Extracted records:
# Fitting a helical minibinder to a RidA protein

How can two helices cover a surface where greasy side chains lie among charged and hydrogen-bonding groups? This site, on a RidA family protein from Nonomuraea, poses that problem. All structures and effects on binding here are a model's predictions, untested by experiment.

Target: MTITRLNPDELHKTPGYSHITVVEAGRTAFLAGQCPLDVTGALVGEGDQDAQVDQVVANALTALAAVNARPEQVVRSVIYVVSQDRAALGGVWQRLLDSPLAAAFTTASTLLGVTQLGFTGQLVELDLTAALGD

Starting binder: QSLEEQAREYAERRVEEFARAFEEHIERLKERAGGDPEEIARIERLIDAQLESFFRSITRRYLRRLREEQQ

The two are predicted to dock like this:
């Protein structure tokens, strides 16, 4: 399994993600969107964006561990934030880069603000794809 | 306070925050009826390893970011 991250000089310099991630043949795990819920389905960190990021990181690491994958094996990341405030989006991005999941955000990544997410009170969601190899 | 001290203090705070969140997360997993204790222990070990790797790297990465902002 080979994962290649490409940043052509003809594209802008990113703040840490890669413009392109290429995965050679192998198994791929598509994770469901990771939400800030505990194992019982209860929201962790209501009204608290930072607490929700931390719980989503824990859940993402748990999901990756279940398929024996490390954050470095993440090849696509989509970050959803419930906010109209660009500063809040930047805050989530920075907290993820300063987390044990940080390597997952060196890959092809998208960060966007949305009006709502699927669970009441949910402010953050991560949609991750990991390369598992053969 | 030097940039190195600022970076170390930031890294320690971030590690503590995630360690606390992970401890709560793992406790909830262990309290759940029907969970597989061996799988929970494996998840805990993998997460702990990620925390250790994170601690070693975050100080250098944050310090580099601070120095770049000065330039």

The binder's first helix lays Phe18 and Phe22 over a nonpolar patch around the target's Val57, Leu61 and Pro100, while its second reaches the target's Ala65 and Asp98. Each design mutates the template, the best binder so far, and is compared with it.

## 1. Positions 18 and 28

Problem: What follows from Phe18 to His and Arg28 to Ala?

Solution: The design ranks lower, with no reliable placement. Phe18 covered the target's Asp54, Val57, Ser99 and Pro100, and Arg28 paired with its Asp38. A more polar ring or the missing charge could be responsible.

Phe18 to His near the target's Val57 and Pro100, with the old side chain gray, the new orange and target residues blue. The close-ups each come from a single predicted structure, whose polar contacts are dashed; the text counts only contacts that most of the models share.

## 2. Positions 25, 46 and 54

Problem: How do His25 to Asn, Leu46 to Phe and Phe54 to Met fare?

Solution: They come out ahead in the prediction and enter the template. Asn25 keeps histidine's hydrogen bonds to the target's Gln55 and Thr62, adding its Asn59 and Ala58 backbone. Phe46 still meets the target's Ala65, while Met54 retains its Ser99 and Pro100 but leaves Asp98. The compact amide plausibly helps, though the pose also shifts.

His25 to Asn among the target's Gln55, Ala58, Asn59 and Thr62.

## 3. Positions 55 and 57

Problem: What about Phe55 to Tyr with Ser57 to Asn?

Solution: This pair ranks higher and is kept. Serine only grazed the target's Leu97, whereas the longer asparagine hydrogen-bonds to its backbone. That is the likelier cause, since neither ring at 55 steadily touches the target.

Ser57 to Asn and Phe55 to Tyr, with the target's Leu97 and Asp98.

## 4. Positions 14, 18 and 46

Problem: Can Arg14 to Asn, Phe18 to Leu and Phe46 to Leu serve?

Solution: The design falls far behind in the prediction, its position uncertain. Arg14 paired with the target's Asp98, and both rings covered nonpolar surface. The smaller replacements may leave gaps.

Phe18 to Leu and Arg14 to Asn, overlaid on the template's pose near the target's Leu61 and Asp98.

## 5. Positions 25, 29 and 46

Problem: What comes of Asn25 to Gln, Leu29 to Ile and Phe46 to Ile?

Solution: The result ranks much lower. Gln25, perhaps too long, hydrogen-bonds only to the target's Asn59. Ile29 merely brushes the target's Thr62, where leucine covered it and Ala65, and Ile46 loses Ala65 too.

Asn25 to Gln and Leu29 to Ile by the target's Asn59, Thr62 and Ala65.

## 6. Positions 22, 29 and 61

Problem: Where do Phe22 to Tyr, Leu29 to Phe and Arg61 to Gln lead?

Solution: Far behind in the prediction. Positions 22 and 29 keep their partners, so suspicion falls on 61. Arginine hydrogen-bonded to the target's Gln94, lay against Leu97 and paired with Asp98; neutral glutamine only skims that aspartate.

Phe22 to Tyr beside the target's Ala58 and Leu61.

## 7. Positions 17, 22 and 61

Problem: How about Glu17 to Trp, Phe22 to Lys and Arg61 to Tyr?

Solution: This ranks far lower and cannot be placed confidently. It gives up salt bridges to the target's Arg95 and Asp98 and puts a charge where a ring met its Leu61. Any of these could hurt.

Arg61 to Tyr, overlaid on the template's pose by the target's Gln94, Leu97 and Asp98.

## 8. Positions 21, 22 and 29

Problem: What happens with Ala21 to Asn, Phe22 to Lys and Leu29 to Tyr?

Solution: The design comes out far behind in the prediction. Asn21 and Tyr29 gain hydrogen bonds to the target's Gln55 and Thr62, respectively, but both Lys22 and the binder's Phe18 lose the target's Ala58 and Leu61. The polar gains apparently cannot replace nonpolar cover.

* What you should do: Your output should consist solely of the lines from the beginning of the entries through the line containing "How can two", reproduced exactly.

* Task response:
# Fitting a helical minibinder to a RidA protein

How can two helices cover a surface where greasy side chains lie among charged and hydrogen-bonding groups? This site, on a RidA family protein from Nonomuraea, poses that problem. All structures and effects on binding here are a model's predictions, untested by experiment.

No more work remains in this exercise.